> [Given information]:
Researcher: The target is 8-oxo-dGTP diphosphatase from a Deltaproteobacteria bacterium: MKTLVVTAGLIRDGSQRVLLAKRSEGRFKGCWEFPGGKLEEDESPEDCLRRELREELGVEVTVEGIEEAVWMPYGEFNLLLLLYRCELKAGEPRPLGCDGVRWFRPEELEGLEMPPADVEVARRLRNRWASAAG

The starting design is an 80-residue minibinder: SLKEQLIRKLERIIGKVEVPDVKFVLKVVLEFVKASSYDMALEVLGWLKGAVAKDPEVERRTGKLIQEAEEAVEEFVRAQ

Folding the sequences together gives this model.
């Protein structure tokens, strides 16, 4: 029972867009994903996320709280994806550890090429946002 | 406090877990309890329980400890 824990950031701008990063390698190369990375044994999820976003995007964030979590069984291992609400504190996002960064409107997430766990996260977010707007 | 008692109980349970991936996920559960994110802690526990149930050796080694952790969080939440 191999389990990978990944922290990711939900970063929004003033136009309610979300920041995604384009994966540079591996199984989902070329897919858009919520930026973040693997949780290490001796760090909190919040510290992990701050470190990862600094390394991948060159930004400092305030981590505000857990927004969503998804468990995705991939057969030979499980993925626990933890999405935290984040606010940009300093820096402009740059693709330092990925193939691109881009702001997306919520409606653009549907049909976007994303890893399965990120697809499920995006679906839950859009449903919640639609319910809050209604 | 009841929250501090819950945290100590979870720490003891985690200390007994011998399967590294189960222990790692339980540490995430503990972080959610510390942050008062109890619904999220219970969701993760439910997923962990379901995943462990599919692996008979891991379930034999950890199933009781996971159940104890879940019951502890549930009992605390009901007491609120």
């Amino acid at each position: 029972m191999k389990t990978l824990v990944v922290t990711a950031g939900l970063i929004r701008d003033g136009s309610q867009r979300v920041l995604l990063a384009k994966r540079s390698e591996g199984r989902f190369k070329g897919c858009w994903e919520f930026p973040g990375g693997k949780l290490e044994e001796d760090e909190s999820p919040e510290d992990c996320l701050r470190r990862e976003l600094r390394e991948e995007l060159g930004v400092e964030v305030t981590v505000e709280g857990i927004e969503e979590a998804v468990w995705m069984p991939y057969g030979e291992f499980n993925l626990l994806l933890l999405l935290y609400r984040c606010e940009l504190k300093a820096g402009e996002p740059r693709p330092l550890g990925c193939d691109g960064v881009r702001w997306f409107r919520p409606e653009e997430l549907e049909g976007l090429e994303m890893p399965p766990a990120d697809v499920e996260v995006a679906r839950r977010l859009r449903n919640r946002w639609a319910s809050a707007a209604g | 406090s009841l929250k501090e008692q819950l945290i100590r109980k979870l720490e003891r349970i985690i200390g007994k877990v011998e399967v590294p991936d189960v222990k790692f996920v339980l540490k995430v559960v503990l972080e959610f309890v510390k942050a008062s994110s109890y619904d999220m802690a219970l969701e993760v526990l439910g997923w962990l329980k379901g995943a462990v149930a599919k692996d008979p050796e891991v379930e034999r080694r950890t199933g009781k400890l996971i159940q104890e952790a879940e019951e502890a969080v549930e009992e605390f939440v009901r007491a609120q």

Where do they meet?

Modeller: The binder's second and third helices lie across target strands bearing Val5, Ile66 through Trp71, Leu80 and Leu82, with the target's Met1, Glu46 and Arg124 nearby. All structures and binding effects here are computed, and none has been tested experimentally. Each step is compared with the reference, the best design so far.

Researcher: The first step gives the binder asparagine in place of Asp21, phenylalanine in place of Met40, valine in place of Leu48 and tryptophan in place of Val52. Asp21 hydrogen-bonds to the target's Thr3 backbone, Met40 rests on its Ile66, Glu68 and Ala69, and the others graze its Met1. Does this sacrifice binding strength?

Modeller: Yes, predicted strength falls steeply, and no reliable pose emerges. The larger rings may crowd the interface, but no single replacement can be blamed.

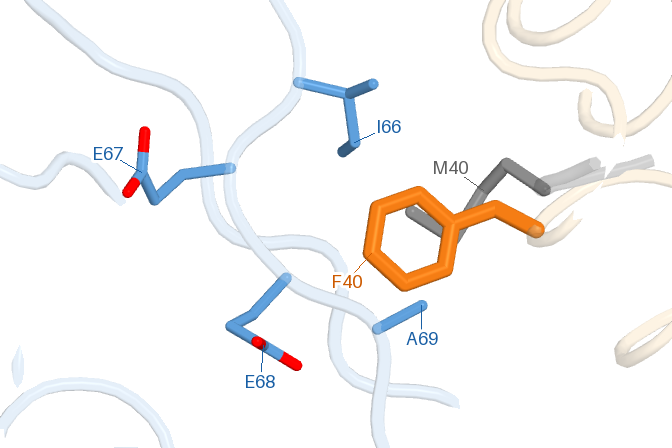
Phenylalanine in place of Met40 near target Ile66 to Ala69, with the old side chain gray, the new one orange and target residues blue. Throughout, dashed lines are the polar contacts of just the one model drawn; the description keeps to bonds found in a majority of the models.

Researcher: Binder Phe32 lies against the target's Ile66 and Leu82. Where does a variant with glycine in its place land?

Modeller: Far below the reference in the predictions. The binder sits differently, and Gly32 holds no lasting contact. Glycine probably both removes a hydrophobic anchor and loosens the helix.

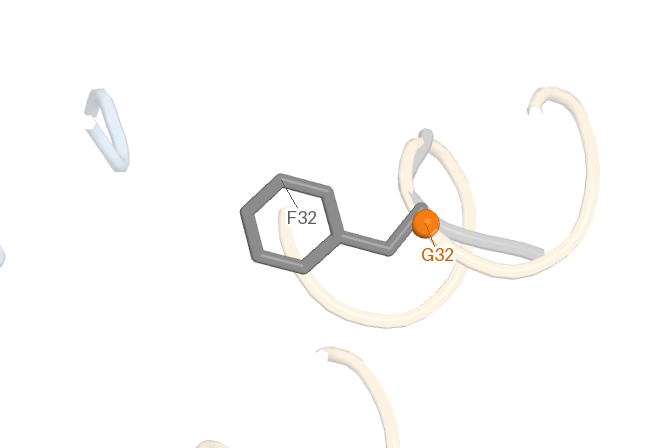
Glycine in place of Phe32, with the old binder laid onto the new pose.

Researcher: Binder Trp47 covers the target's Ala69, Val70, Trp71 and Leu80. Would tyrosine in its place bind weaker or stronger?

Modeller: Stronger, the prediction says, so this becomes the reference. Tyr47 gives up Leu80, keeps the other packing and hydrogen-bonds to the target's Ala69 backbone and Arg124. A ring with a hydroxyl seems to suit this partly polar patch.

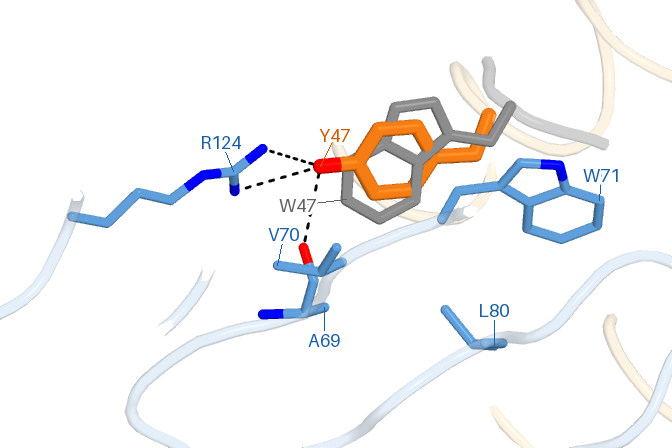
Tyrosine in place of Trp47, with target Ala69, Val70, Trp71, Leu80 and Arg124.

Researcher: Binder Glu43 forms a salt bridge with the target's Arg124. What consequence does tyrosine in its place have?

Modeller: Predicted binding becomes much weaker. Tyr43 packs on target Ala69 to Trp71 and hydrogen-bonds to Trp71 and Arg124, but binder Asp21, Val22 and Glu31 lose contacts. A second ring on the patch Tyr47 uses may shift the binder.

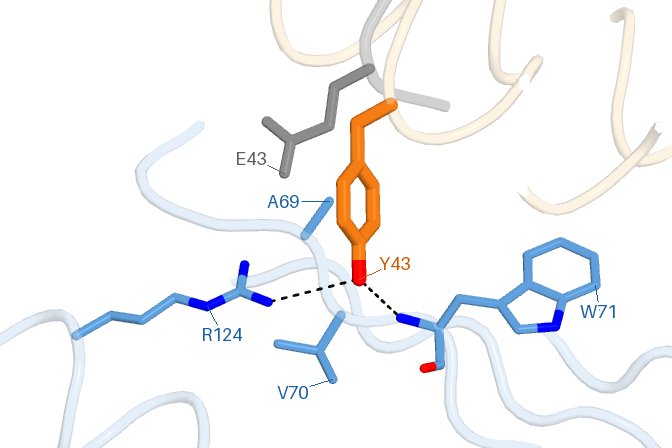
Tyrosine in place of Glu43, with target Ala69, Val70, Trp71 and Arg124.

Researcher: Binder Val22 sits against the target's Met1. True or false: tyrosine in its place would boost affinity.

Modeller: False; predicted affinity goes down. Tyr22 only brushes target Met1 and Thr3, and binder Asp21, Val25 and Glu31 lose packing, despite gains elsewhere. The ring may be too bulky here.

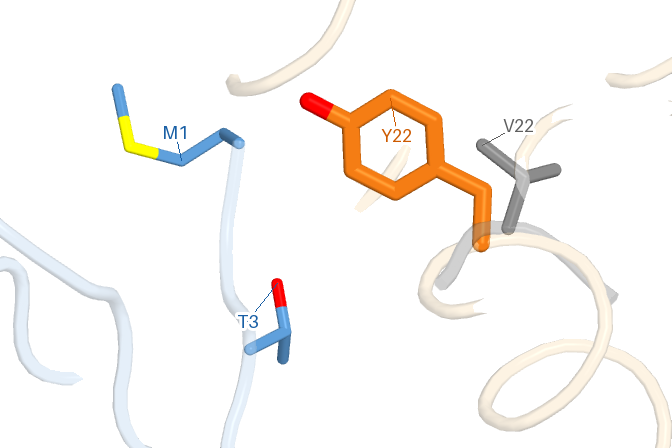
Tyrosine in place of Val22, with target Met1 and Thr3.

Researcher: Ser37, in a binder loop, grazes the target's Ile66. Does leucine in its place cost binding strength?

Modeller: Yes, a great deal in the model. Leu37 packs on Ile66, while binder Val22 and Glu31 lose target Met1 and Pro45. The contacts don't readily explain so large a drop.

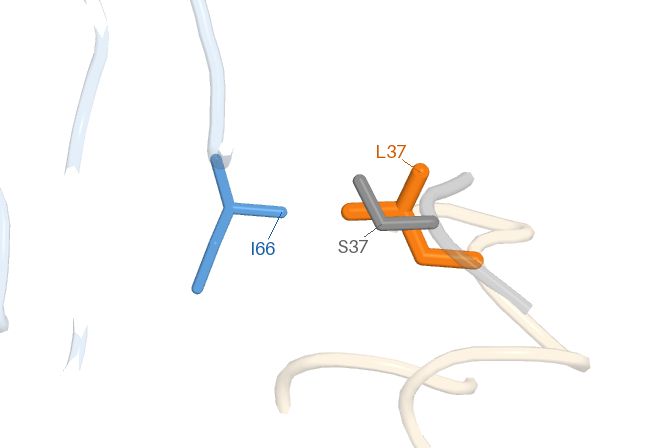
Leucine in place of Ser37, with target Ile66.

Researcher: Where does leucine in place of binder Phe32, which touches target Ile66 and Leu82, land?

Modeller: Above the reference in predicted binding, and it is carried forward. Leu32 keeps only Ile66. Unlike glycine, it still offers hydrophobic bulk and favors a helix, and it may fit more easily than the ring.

> [Goal of the exercise]: Nothing beyond the line that contains "The starting design" belongs in the answer; reproduce the entries exactly from their first line through it.

> [Solution for this task]:
Researcher: The target is 8-oxo-dGTP diphosphatase from a Deltaproteobacteria bacterium: MKTLVVTAGLIRDGSQRVLLAKRSEGRFKGCWEFPGGKLEEDESPEDCLRRELREELGVEVTVEGIEEAVWMPYGEFNLLLLLYRCELKAGEPRPLGCDGVRWFRPEELEGLEMPPADVEVARRLRNRWASAAG

The starting design is an 80-residue minibinder: SLKEQLIRKLERIIGKVEVPDVKFVLKVVLEFVKASSYDMALEVLGWLKGAVAKDPEVERRTGKLIQEAEEAVEEFVRAQ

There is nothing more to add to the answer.